**Problem description:** Below this line are records; transcribe exactly the lines between the one holding "The variant is" and the one holding "Ile60Val is shown", inclusive, and omit the pictures.

(Stored data entries)

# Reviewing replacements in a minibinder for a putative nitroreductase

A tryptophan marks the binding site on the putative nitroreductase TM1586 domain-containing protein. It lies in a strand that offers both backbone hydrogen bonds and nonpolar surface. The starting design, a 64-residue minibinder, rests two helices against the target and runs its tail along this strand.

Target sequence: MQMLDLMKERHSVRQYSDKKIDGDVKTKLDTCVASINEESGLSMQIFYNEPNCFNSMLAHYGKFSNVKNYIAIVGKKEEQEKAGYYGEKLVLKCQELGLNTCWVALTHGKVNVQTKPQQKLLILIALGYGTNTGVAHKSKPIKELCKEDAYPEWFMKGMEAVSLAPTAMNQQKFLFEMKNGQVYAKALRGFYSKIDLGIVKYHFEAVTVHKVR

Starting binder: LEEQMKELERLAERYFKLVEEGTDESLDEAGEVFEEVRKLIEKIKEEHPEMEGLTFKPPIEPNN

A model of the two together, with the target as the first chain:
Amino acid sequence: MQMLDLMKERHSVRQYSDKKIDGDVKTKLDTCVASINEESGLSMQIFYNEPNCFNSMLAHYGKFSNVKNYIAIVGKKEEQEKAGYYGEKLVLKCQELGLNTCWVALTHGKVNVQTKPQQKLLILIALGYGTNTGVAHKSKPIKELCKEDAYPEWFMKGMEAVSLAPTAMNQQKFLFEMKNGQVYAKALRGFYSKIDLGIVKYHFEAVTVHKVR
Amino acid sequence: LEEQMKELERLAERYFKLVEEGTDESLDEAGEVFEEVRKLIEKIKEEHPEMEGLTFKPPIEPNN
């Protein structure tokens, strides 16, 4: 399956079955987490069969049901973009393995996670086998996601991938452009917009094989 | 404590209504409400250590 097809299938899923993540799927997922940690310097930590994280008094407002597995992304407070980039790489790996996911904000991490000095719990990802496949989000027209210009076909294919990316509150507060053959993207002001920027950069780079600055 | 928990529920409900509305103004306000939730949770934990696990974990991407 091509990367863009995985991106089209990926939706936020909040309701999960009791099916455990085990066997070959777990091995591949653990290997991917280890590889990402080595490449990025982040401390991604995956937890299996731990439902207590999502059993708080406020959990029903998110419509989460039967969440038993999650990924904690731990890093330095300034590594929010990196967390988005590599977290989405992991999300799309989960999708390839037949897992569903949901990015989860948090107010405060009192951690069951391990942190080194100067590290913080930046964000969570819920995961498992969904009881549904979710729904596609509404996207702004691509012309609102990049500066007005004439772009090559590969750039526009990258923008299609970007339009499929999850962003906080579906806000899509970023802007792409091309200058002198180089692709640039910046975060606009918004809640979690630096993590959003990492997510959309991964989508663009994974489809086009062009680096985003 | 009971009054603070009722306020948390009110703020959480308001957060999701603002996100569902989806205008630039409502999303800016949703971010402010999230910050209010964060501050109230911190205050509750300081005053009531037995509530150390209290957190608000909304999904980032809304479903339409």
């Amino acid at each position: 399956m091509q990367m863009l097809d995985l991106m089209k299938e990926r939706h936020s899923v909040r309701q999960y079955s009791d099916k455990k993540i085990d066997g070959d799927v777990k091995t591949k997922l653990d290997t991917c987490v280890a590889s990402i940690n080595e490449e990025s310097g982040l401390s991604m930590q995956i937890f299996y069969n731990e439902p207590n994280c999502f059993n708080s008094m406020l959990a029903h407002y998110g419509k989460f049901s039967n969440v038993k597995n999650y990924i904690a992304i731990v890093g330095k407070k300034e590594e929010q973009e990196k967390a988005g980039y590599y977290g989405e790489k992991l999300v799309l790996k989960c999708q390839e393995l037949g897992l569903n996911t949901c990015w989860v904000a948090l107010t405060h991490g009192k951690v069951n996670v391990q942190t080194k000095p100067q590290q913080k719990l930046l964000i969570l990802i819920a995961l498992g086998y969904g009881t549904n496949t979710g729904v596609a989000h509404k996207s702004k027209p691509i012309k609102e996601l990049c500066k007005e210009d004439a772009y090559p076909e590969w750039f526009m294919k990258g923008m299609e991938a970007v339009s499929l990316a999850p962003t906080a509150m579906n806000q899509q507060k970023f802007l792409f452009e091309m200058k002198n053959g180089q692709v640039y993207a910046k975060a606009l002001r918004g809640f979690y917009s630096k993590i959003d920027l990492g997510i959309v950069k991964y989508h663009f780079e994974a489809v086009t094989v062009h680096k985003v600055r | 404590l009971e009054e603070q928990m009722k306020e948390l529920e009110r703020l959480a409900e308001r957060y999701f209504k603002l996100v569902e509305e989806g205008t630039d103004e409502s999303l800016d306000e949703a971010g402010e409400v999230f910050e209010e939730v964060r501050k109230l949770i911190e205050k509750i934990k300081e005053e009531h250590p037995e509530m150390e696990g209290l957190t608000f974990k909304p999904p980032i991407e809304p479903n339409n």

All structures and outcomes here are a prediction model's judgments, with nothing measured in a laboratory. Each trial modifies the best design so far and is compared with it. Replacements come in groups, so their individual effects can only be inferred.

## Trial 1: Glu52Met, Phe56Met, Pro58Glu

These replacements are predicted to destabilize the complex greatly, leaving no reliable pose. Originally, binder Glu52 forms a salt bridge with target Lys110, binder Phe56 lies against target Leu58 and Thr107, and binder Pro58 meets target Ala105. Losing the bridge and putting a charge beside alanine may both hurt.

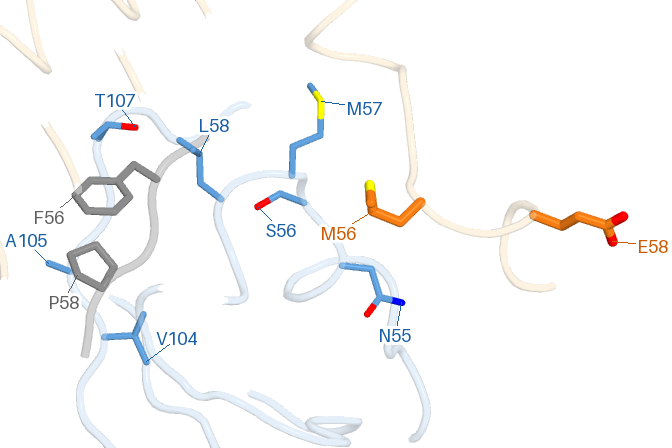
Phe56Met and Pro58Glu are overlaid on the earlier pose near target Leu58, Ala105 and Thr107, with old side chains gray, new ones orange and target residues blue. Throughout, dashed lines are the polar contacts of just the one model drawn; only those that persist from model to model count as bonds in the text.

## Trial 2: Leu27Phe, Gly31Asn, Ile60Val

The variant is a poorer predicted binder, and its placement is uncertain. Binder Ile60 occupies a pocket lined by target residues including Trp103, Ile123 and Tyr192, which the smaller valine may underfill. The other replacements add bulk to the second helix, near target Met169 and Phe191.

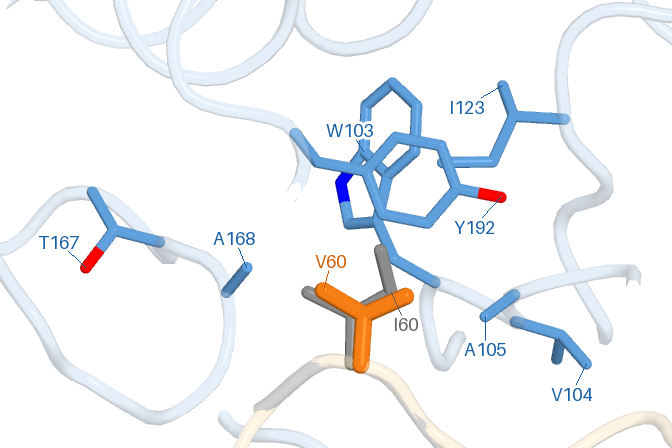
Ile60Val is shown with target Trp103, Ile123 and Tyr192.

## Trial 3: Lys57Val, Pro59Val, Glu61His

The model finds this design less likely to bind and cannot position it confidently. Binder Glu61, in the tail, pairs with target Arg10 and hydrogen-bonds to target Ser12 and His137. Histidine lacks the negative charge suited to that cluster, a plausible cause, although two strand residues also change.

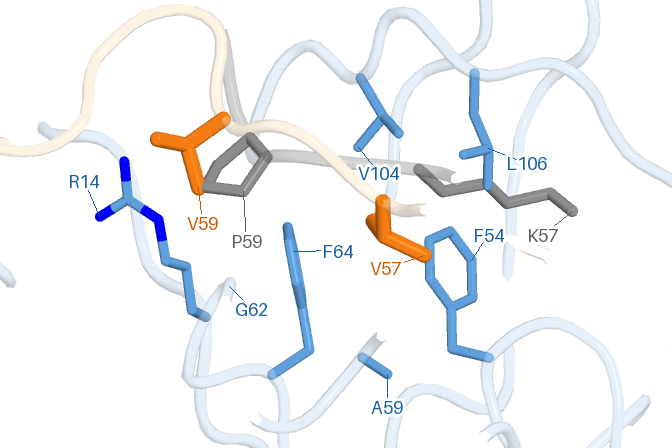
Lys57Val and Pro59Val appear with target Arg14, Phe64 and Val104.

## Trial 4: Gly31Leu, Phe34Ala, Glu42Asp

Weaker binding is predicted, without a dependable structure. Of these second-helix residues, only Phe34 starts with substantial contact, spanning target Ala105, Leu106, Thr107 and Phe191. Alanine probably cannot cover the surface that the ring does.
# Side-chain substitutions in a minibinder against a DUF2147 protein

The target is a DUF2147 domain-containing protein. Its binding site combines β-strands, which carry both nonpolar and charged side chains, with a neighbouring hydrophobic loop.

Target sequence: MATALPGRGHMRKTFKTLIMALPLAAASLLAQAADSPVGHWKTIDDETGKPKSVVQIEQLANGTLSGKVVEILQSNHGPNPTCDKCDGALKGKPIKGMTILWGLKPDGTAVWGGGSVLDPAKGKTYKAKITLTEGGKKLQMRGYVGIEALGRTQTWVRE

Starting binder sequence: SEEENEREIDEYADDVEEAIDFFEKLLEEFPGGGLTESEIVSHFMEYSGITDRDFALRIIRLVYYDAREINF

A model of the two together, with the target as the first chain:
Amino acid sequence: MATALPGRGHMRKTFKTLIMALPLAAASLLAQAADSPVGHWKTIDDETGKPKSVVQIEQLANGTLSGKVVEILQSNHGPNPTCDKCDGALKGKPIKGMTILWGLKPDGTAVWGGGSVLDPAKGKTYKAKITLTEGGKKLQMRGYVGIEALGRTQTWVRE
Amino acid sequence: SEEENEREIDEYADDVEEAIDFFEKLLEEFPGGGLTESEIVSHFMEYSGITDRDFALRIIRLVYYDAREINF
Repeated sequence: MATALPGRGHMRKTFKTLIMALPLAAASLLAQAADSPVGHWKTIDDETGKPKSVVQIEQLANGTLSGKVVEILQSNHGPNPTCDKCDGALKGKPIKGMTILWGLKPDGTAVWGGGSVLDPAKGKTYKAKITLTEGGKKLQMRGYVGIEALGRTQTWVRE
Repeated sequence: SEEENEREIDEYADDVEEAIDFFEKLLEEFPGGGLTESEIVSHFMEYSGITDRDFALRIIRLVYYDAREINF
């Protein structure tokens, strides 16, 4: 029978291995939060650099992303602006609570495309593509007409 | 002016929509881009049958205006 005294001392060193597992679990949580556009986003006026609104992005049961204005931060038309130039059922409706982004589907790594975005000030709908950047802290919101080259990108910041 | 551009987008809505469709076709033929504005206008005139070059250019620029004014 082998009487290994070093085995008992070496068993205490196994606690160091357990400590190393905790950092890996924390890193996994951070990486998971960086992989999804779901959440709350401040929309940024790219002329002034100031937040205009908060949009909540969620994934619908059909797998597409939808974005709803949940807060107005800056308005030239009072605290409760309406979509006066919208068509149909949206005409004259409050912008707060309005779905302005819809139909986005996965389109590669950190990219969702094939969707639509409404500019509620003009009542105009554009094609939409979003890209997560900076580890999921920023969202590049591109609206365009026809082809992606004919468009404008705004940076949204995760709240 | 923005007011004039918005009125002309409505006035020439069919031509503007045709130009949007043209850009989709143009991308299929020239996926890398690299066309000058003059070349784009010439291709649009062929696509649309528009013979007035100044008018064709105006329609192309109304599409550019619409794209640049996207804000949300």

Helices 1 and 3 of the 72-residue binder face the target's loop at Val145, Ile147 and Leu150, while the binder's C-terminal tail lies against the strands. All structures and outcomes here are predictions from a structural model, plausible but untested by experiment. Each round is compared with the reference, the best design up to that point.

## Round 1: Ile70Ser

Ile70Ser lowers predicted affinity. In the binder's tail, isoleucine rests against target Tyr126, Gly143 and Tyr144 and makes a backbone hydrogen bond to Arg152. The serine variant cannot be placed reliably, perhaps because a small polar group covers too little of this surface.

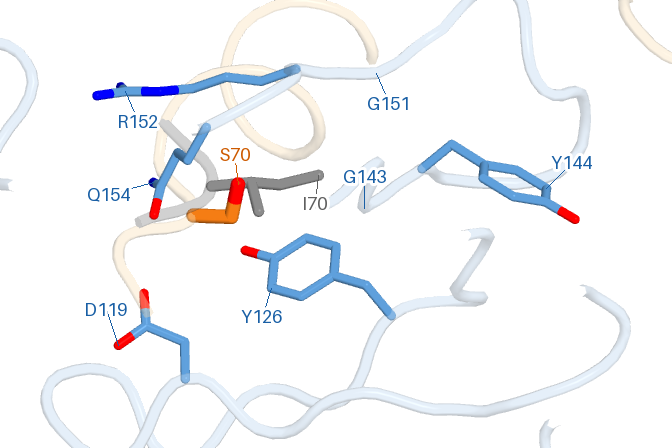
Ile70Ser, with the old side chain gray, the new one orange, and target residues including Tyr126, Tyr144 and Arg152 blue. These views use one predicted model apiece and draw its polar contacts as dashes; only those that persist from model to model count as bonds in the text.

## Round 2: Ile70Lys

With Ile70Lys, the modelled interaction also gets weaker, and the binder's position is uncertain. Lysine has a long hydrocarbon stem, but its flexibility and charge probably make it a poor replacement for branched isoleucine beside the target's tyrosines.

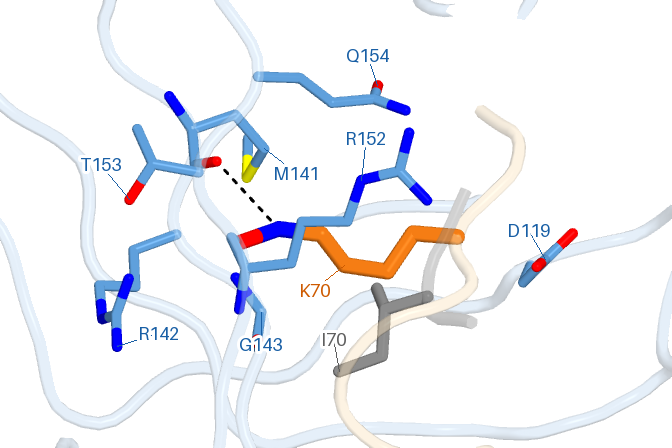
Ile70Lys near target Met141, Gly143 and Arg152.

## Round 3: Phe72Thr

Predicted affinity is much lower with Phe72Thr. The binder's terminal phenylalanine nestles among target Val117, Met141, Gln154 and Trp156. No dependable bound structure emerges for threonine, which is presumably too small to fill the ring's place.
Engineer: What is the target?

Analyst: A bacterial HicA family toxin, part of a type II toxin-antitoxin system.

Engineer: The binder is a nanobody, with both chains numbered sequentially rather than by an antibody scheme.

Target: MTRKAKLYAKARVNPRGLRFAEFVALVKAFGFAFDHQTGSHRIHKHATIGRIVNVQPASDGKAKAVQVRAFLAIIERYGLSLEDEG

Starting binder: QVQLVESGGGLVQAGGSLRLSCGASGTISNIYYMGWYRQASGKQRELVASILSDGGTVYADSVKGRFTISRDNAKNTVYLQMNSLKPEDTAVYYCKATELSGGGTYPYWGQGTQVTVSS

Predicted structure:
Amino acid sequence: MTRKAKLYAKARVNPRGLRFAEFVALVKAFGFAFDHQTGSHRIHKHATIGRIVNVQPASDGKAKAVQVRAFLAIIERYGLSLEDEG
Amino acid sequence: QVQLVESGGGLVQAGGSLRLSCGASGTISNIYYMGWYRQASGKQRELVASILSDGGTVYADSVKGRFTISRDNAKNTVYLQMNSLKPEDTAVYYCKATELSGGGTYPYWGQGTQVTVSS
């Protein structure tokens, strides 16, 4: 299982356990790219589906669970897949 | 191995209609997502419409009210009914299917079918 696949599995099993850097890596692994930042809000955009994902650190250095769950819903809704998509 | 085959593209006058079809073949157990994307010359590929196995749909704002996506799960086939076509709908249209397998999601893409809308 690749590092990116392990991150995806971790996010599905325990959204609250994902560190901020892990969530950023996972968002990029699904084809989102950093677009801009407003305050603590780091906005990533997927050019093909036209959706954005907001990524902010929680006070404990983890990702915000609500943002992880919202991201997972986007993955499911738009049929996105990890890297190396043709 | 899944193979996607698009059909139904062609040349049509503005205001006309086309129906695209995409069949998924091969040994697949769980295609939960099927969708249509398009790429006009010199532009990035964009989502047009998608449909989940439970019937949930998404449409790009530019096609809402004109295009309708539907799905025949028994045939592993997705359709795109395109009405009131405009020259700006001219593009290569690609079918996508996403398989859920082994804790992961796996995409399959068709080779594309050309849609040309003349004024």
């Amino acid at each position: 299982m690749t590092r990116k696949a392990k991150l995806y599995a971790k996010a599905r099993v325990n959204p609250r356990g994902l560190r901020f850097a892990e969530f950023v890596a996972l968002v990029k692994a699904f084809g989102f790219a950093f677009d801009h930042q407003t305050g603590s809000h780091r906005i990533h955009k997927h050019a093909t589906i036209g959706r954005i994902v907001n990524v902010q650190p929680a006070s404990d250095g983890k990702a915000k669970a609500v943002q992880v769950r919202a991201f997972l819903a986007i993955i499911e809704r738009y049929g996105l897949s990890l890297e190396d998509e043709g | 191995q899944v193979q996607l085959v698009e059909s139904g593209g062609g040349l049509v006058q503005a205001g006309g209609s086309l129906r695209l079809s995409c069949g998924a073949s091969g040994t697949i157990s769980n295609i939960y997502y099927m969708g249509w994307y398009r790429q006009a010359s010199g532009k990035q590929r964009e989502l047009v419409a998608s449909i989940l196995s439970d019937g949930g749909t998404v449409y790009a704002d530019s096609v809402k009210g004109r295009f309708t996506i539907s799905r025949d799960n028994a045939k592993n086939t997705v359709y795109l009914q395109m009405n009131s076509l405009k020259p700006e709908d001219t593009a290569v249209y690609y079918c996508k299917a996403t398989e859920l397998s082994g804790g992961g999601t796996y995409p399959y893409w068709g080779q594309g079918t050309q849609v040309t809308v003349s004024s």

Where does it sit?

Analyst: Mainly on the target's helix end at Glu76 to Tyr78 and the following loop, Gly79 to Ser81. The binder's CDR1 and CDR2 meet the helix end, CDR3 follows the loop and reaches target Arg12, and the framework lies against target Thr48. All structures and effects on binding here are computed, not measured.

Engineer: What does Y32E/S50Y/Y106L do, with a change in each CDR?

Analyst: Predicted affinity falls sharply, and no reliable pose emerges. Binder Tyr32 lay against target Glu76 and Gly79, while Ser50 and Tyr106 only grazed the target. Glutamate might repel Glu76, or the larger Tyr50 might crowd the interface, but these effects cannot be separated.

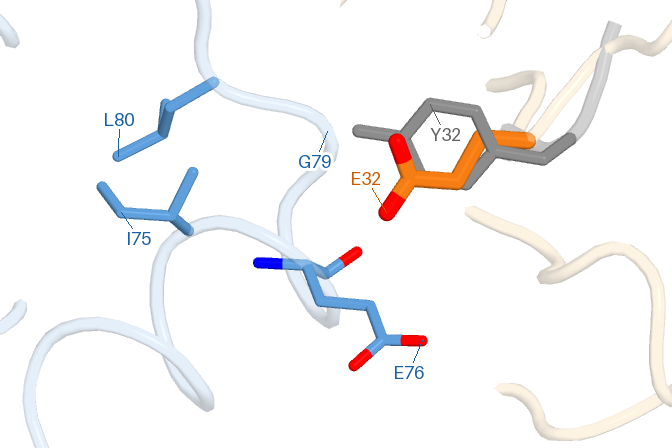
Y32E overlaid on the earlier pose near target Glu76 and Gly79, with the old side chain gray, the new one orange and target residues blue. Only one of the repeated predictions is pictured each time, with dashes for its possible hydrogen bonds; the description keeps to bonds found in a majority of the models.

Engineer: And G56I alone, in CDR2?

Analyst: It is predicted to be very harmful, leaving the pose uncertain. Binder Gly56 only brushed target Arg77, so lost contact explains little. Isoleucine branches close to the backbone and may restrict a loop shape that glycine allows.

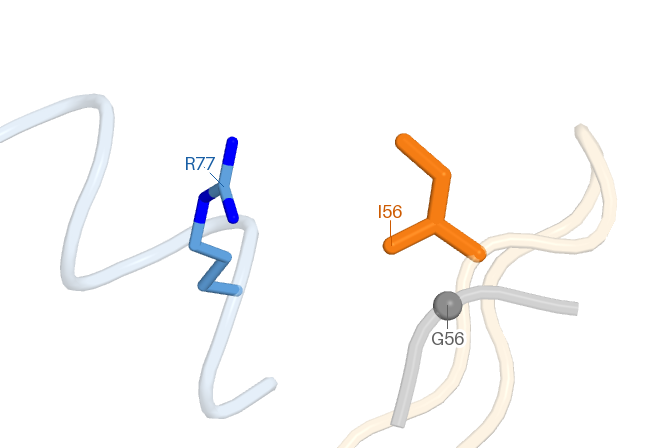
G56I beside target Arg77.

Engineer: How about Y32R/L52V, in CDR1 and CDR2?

**The answer:**
The variant is a poorer predicted binder, and its placement is uncertain. Binder Ile60 occupies a pocket lined by target residues including Trp103, Ile123 and Tyr192, which the smaller valine may underfill. The other replacements add bulk to the second helix, near target Met169 and Phe191.

Ile60Val is shown with target Trp103, Ile123 and Tyr192.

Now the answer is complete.